You mentioned earlier how you're not someone who's heavily online, but I want you to know that for whatever it's worth, the Internet really, really loves you. You are very, very, very beloved. When I found out that I had the opportunity to chat with you, it shifted something inside of me at the mere thought of it, just because you're someone who people are so interested in, both as a performer and also as a thinker. You’ve proven in the last hour that you aren't bending and conforming to the way society constricts us so much these days. I come back to those gorgeous pink glasses: You are just constantly making choices in the world and in your work, and I think that's so admirable. And I want you to know that in the pockets of the Internet that I'm on, you are in that top tier of beloved.

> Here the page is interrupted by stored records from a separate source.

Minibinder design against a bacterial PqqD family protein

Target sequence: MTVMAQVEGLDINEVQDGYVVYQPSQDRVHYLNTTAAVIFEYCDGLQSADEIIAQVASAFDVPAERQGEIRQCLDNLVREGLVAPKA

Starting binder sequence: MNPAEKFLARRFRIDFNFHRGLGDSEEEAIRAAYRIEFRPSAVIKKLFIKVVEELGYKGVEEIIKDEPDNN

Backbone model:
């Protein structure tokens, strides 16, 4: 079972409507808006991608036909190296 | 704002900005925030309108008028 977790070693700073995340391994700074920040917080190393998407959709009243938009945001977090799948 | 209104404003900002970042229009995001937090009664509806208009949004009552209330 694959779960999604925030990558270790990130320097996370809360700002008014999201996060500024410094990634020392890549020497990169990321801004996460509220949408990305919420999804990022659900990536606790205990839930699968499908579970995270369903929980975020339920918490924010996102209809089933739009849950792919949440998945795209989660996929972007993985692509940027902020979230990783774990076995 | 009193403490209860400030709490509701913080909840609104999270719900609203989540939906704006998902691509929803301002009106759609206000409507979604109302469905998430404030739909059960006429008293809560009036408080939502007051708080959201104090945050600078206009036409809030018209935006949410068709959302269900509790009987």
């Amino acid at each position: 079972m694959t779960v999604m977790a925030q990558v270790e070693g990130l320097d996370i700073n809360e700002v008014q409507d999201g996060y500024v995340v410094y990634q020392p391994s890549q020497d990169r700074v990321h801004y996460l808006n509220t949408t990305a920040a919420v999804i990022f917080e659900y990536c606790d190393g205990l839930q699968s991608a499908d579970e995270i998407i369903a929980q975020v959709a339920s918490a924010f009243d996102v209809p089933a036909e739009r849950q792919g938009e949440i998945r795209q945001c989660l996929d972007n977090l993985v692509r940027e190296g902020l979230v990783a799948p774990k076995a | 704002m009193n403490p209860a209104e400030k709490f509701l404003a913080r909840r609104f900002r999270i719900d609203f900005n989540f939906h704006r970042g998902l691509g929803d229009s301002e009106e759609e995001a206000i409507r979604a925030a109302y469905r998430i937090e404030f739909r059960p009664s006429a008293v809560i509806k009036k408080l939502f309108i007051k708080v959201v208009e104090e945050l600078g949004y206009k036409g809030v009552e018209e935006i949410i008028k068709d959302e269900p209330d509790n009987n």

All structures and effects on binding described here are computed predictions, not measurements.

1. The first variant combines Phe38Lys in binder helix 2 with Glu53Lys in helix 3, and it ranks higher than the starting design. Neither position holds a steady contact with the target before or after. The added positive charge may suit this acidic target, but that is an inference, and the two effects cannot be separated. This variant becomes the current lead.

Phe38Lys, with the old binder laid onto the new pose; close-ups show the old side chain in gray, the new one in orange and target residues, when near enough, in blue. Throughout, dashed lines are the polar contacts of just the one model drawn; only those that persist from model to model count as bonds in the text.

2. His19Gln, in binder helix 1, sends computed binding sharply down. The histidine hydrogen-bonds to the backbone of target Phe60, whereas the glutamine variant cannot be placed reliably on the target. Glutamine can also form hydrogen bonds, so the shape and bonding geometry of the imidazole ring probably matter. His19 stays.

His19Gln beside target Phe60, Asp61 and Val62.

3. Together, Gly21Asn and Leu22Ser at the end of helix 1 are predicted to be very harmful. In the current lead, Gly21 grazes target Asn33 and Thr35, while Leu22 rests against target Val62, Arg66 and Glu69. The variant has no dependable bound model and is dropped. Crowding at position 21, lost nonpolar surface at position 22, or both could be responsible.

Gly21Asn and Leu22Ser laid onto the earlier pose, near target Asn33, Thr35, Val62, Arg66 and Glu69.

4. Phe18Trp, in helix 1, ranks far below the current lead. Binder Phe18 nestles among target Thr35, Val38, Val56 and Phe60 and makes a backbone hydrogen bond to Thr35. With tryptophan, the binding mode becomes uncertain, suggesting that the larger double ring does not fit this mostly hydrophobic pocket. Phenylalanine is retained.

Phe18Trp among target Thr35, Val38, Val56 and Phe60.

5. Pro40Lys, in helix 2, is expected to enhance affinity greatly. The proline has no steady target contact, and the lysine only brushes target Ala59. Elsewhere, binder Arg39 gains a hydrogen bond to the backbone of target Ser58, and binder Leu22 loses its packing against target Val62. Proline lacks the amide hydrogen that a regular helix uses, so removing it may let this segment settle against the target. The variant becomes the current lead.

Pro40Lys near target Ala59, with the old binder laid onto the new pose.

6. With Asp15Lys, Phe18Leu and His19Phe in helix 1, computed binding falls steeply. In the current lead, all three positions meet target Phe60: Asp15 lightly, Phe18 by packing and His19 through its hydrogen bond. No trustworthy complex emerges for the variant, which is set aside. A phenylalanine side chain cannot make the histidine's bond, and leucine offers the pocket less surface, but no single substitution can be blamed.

That is so sweet and good to hear. When [my dog] Gracie passed, I was posting about that, and the messages I got from people who were following me meant so much to me and there was this sweetness to them. I do believe in that collective cohesion of goodness, and you telling me that is proof of it.

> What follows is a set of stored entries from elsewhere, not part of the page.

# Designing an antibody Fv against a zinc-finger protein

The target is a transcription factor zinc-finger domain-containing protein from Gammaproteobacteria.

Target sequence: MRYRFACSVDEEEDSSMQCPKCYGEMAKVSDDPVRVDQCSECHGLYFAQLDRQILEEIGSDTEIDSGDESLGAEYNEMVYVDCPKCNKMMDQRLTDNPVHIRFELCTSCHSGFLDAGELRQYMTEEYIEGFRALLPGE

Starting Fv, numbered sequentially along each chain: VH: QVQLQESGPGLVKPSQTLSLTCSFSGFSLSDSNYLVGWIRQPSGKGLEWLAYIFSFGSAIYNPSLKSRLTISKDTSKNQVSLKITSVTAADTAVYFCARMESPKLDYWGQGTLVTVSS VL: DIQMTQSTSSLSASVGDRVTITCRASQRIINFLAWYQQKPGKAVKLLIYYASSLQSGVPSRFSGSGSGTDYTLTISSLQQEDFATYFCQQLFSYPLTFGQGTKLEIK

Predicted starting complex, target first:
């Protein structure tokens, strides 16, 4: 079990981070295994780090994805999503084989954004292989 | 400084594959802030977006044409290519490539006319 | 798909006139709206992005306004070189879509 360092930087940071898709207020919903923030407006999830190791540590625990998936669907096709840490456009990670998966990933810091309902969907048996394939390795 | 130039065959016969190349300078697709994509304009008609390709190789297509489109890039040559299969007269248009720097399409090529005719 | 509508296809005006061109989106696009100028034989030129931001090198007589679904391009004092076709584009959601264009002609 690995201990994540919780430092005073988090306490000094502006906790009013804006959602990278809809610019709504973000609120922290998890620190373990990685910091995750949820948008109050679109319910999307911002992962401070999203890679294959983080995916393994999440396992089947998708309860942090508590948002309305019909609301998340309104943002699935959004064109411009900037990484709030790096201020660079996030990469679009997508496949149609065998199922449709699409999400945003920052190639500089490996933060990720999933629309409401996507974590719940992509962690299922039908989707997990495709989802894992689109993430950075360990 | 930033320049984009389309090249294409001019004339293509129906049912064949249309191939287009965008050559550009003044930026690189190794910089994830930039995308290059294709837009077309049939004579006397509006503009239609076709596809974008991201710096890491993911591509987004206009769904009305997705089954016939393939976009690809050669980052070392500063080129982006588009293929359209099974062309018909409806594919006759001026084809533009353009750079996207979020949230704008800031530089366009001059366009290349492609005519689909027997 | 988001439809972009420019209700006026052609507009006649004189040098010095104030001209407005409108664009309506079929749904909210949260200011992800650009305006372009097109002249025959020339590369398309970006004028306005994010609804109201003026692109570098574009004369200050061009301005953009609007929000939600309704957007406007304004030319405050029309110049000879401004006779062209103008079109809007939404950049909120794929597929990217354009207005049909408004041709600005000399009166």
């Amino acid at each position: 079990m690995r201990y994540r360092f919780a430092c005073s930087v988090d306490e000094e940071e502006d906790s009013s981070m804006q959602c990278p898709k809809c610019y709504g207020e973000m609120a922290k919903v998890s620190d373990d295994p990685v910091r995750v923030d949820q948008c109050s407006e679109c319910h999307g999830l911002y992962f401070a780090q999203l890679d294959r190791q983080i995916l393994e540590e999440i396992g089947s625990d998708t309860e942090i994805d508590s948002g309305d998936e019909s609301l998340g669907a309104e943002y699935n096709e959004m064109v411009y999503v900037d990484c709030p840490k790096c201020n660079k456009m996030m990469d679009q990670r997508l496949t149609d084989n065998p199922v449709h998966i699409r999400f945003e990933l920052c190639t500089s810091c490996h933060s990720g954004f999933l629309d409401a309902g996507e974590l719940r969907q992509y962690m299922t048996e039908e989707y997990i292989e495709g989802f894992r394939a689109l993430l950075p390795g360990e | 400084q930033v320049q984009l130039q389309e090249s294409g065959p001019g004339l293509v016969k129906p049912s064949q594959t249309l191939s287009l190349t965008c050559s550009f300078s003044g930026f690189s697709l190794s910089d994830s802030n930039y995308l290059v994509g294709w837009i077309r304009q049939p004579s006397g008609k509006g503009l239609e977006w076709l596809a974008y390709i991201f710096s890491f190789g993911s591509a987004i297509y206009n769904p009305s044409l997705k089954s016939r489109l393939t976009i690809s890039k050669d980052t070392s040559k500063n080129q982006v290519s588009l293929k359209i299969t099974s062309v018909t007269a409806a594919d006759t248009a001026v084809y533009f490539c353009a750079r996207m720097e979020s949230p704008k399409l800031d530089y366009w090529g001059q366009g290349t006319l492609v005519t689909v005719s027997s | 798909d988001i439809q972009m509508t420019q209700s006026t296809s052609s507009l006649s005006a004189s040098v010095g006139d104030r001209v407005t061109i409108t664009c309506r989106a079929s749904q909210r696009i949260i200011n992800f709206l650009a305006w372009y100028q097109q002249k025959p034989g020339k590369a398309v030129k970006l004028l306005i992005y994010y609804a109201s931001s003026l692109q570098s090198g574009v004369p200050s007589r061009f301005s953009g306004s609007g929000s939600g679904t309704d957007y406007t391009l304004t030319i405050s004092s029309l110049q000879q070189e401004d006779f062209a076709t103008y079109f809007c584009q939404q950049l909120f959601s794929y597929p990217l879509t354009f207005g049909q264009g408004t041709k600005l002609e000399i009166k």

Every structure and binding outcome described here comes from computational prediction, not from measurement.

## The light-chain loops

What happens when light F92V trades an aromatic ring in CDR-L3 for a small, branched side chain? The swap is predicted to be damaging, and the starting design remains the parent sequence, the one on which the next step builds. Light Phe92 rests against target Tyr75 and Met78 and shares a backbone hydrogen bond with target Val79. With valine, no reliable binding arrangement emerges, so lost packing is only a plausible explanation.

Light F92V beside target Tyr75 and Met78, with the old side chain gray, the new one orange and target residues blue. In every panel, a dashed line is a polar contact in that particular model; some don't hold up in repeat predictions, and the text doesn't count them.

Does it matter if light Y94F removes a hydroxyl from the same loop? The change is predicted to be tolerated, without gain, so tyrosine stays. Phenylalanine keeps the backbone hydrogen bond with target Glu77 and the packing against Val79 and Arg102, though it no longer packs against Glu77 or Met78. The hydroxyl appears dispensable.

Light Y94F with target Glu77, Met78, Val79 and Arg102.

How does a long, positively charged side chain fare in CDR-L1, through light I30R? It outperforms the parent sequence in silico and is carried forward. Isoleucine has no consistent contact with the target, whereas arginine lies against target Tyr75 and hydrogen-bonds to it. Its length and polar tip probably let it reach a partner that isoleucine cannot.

Someone mentioned to me that they were at a dog park one day and their dog came up and sat on your lap by accident. They were super apologetic and you were like, “No, no!” You were so excited to have this dog in front of you. So even the anecdotes I hear of people encountering you around New York are a testament to your character. I want you to know that whether you are directing next or if you write a follow-up to your last memoir, there is a rapt audience of people that want to follow you wherever life takes you. A lot of us are going to follow.

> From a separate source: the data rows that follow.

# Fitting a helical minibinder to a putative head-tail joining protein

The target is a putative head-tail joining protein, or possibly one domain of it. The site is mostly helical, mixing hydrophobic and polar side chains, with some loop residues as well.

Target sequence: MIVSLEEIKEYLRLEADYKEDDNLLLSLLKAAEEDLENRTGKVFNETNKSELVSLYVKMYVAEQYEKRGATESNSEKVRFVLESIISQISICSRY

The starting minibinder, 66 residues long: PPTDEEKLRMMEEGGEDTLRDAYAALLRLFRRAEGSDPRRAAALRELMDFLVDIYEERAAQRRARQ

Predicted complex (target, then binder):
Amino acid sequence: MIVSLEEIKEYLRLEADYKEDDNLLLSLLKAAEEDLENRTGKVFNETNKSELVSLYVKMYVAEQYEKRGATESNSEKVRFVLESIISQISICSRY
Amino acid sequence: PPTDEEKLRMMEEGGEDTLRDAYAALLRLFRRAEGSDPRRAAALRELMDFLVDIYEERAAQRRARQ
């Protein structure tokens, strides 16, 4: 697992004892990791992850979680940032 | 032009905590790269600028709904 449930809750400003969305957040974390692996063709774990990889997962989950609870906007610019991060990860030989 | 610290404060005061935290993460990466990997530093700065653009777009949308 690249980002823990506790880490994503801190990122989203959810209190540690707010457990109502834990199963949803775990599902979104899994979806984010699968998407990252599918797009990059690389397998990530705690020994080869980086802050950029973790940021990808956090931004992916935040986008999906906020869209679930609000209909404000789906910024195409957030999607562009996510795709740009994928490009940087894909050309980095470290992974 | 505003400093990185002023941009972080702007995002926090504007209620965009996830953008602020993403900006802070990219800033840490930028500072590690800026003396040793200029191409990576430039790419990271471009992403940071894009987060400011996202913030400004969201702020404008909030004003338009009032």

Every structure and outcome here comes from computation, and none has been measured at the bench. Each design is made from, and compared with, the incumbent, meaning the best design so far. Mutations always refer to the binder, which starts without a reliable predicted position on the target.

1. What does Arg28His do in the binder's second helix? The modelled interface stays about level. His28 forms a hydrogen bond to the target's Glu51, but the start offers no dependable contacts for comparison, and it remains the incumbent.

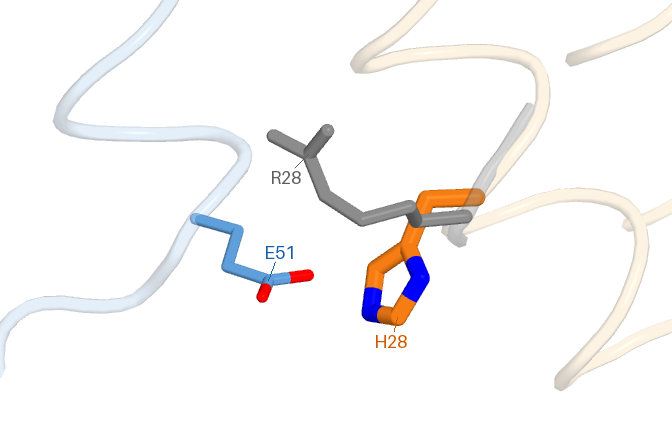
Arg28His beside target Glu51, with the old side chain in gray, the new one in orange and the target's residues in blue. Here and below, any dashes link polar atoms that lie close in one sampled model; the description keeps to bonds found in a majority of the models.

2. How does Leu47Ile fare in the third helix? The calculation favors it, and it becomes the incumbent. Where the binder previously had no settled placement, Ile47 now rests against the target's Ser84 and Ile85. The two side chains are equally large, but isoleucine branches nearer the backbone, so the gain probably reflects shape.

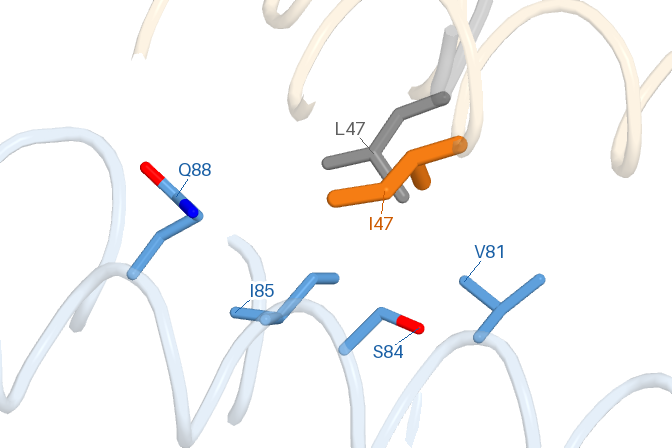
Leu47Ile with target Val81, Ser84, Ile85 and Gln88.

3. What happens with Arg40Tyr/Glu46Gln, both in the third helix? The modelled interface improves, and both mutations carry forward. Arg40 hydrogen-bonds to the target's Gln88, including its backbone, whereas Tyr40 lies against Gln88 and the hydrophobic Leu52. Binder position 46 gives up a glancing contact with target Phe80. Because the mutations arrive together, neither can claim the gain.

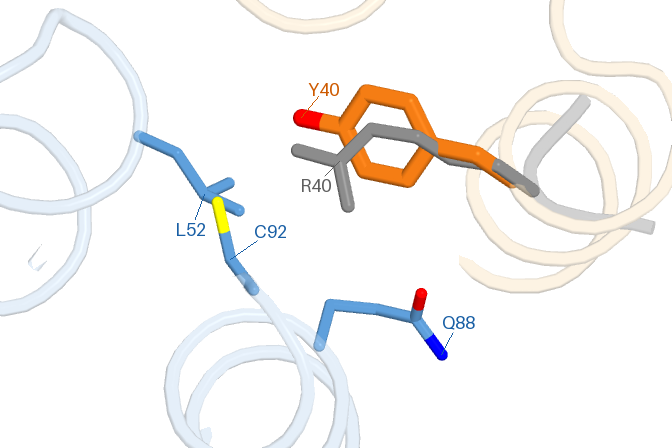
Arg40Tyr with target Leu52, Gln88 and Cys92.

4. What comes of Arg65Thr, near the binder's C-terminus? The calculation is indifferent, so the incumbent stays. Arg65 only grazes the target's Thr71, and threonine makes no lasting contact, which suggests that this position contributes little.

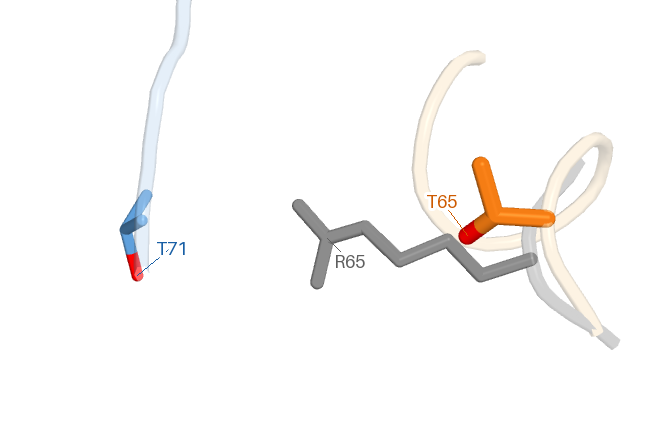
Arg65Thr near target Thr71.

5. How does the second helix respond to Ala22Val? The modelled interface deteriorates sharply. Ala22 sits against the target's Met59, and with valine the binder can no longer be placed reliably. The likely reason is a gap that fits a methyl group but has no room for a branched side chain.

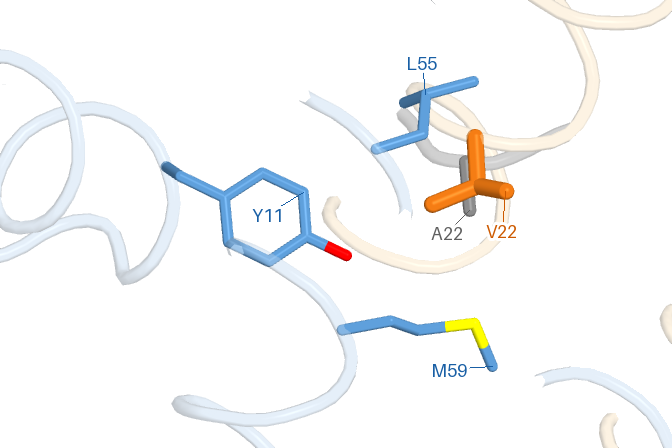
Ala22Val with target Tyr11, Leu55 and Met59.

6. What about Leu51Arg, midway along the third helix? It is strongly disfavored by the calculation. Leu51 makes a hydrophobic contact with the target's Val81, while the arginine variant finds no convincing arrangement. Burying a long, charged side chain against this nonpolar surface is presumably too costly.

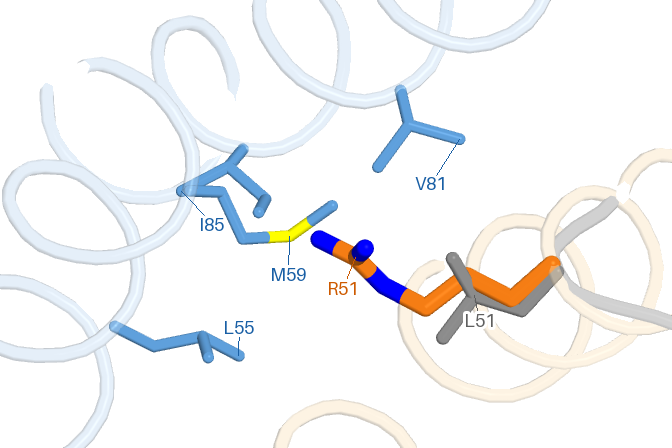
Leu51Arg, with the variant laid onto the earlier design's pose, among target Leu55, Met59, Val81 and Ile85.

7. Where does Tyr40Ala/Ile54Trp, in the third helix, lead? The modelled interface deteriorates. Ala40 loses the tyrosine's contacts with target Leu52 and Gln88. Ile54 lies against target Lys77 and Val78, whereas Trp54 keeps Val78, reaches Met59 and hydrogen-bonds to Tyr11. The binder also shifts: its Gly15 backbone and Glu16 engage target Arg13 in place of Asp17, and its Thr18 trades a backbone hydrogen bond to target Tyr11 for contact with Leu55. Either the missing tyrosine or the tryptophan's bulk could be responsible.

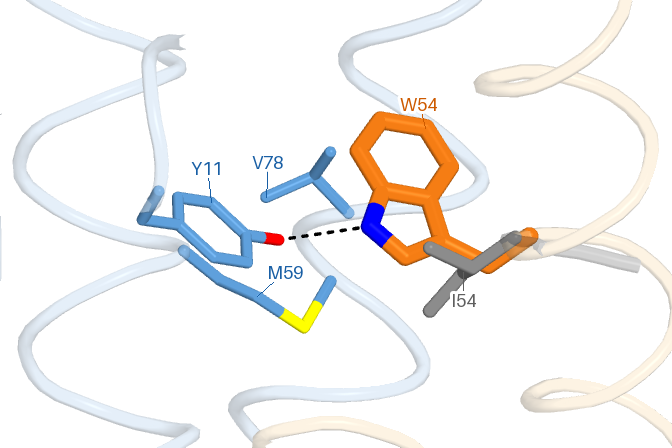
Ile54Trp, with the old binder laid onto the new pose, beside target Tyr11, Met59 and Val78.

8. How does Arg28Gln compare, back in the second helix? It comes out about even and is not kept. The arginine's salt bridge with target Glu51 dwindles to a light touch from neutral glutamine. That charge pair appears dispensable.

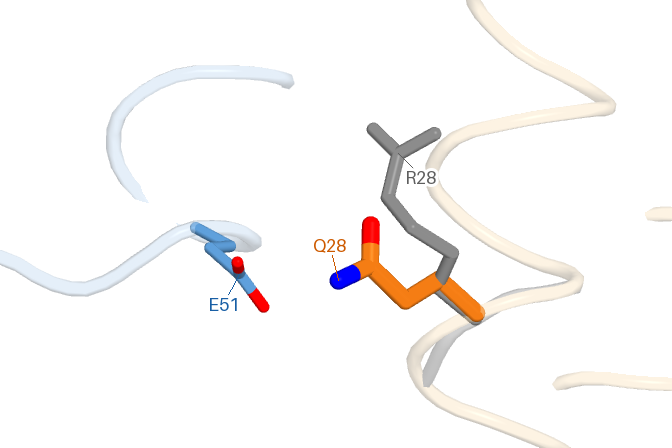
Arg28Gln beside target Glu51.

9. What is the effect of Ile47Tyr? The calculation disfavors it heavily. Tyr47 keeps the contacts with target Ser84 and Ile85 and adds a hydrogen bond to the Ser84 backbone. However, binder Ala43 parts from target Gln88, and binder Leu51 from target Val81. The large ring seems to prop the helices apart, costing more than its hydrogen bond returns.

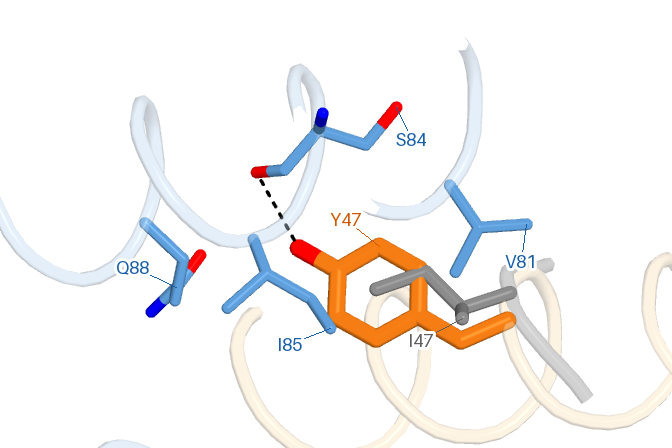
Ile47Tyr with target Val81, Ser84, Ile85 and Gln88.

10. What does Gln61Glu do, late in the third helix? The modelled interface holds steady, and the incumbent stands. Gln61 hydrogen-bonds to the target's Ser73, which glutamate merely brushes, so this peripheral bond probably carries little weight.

Can I tell you a quick story? A dog story about Key & Peele. I had just seen their show and I was at Sid Gold’s, a piano bar in Chelsea, and Joe McGinty was there. So I was like, “I have to tell him how much I love [Key & Peele]. So I went up to him and I was like, “I just want to introduce myself. I’m such a big fan of the show.” And he said, “Oh, well, we’ve met already!” And I was like, “Really?” And he said, “Yes! You were at Washington Square Park Dog Run and you asked me to watch your dog as you went to get a coffee, and you asked me if I wanted one!” It’s a small town! Treat New York like a small town, because it really can be. You might run into me next week!
What a GREAT interview. I can't say that I know much about Parker, tbh I haven't watched many of her movies though I understand she's brilliant and this kind of cult actress. This was a really great way to learn what makes her tick. And what a generous interviewer you are, Evan.
House of Yes is one of the best movies, EVER. I adore Parker Posey and this interview is gold.